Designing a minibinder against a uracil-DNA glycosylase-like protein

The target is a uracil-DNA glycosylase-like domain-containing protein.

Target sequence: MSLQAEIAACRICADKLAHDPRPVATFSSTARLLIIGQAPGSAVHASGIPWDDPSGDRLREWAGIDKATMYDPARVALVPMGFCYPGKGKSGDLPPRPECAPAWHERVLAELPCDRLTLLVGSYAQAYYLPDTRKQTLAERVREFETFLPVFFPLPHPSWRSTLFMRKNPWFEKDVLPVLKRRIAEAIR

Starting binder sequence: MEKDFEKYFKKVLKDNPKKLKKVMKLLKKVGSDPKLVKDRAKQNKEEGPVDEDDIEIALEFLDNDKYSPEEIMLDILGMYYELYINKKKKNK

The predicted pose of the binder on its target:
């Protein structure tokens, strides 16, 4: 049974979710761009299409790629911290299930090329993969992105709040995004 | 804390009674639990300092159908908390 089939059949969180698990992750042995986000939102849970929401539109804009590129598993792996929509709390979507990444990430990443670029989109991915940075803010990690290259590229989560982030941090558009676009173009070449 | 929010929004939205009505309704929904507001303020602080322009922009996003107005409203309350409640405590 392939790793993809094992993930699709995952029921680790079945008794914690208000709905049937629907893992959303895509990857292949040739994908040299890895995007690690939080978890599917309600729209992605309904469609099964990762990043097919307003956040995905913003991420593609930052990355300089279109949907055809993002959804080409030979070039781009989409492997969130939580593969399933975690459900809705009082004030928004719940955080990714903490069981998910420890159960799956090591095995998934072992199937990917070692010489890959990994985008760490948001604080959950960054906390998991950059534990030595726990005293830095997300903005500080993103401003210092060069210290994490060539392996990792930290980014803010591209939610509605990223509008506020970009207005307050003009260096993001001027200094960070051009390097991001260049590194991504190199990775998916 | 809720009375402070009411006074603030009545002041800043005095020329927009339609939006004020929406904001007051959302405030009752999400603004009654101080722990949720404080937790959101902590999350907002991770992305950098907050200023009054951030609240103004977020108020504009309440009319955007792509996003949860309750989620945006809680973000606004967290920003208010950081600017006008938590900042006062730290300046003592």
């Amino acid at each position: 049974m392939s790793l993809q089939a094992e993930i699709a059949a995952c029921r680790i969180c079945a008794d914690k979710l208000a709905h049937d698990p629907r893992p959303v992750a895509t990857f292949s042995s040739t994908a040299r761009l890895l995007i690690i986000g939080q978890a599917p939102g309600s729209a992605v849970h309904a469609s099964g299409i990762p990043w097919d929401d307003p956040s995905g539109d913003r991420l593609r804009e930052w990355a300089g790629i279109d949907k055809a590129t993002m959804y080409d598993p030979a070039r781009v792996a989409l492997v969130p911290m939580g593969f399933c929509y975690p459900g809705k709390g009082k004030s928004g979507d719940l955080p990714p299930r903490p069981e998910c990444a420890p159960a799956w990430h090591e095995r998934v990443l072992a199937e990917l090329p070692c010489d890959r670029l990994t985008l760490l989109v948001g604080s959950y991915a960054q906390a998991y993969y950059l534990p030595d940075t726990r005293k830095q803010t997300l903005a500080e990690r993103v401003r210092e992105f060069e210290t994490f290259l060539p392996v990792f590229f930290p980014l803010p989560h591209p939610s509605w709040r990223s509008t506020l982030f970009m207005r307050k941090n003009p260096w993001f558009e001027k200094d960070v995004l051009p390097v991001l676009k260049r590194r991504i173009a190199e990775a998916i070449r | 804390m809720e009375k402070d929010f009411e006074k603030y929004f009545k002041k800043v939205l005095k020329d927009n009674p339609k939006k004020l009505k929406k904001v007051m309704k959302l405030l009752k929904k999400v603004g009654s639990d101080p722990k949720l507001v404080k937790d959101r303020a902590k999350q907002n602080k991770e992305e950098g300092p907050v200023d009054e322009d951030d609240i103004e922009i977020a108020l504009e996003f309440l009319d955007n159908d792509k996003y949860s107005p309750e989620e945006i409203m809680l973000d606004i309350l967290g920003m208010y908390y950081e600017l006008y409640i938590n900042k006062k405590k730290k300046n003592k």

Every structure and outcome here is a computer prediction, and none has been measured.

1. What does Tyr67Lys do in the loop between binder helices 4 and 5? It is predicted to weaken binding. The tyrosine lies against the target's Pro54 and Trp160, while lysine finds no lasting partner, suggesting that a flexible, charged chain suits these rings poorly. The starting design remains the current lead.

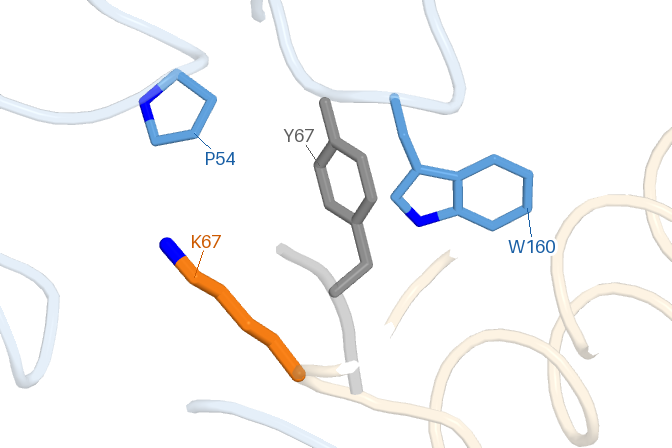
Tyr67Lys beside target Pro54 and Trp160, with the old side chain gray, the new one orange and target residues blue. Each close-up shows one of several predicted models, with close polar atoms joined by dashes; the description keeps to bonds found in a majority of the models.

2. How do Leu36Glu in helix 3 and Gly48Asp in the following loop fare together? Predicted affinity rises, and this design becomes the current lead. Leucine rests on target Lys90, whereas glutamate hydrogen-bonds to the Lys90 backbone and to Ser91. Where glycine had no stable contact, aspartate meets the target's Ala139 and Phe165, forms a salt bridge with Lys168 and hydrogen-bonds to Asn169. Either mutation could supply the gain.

----------------

- TASK TO CARRY OUT -
Images must not appear; print each record precisely as it reads.

- RESULT OF THIS EXERCISE -
Designing a minibinder against a uracil-DNA glycosylase-like protein

The target is a uracil-DNA glycosylase-like domain-containing protein.

Target sequence: MSLQAEIAACRICADKLAHDPRPVATFSSTARLLIIGQAPGSAVHASGIPWDDPSGDRLREWAGIDKATMYDPARVALVPMGFCYPGKGKSGDLPPRPECAPAWHERVLAELPCDRLTLLVGSYAQAYYLPDTRKQTLAERVREFETFLPVFFPLPHPSWRSTLFMRKNPWFEKDVLPVLKRRIAEAIR

Starting binder sequence: MEKDFEKYFKKVLKDNPKKLKKVMKLLKKVGSDPKLVKDRAKQNKEEGPVDEDDIEIALEFLDNDKYSPEEIMLDILGMYYELYINKKKKNK

The predicted pose of the binder on its target:
């Protein structure tokens, strides 16, 4: 049974979710761009299409790629911290299930090329993969992105709040995004 | 804390009674639990300092159908908390 089939059949969180698990992750042995986000939102849970929401539109804009590129598993792996929509709390979507990444990430990443670029989109991915940075803010990690290259590229989560982030941090558009676009173009070449 | 929010929004939205009505309704929904507001303020602080322009922009996003107005409203309350409640405590 392939790793993809094992993930699709995952029921680790079945008794914690208000709905049937629907893992959303895509990857292949040739994908040299890895995007690690939080978890599917309600729209992605309904469609099964990762990043097919307003956040995905913003991420593609930052990355300089279109949907055809993002959804080409030979070039781009989409492997969130939580593969399933975690459900809705009082004030928004719940955080990714903490069981998910420890159960799956090591095995998934072992199937990917070692010489890959990994985008760490948001604080959950960054906390998991950059534990030595726990005293830095997300903005500080993103401003210092060069210290994490060539392996990792930290980014803010591209939610509605990223509008506020970009207005307050003009260096993001001027200094960070051009390097991001260049590194991504190199990775998916 | 809720009375402070009411006074603030009545002041800043005095020329927009339609939006004020929406904001007051959302405030009752999400603004009654101080722990949720404080937790959101902590999350907002991770992305950098907050200023009054951030609240103004977020108020504009309440009319955007792509996003949860309750989620945006809680973000606004967290920003208010950081600017006008938590900042006062730290300046003592």
């Amino acid at each position: 049974m392939s790793l993809q089939a094992e993930i699709a059949a995952c029921r680790i969180c079945a008794d914690k979710l208000a709905h049937d698990p629907r893992p959303v992750a895509t990857f292949s042995s040739t994908a040299r761009l890895l995007i690690i986000g939080q978890a599917p939102g309600s729209a992605v849970h309904a469609s099964g299409i990762p990043w097919d929401d307003p956040s995905g539109d913003r991420l593609r804009e930052w990355a300089g790629i279109d949907k055809a590129t993002m959804y080409d598993p030979a070039r781009v792996a989409l492997v969130p911290m939580g593969f399933c929509y975690p459900g809705k709390g009082k004030s928004g979507d719940l955080p990714p299930r903490p069981e998910c990444a420890p159960a799956w990430h090591e095995r998934v990443l072992a199937e990917l090329p070692c010489d890959r670029l990994t985008l760490l989109v948001g604080s959950y991915a960054q906390a998991y993969y950059l534990p030595d940075t726990r005293k830095q803010t997300l903005a500080e990690r993103v401003r210092e992105f060069e210290t994490f290259l060539p392996v990792f590229f930290p980014l803010p989560h591209p939610s509605w709040r990223s509008t506020l982030f970009m207005r307050k941090n003009p260096w993001f558009e001027k200094d960070v995004l051009p390097v991001l676009k260049r590194r991504i173009a190199e990775a998916i070449r | 804390m809720e009375k402070d929010f009411e006074k603030y929004f009545k002041k800043v939205l005095k020329d927009n009674p339609k939006k004020l009505k929406k904001v007051m309704k959302l405030l009752k929904k999400v603004g009654s639990d101080p722990k949720l507001v404080k937790d959101r303020a902590k999350q907002n602080k991770e992305e950098g300092p907050v200023d009054e322009d951030d609240i103004e922009i977020a108020l504009e996003f309440l009319d955007n159908d792509k996003y949860s107005p309750e989620e945006i409203m809680l973000d606004i309350l967290g920003m208010y908390y950081e600017l006008y409640i938590n900042k006062k405590k730290k300046n003592k």

Every structure and outcome here is a computer prediction, and none has been measured.

1. What does Tyr67Lys do in the loop between binder helices 4 and 5? It is predicted to weaken binding. The tyrosine lies against the target's Pro54 and Trp160, while lysine finds no lasting partner, suggesting that a flexible, charged chain suits these rings poorly. The starting design remains the current lead.

Tyr67Lys beside target Pro54 and Trp160, with the old side chain gray, the new one orange and target residues blue. Each close-up shows one of several predicted models, with close polar atoms joined by dashes; the description keeps to bonds found in a majority of the models.

2. How do Leu36Glu in helix 3 and Gly48Asp in the following loop fare together? Predicted affinity rises, and this design becomes the current lead. Leucine rests on target Lys90, whereas glutamate hydrogen-bonds to the Lys90 backbone and to Ser91. Where glycine had no stable contact, aspartate meets the target's Ala139 and Phe165, forms a salt bridge with Lys168 and hydrogen-bonds to Asn169. Either mutation could supply the gain.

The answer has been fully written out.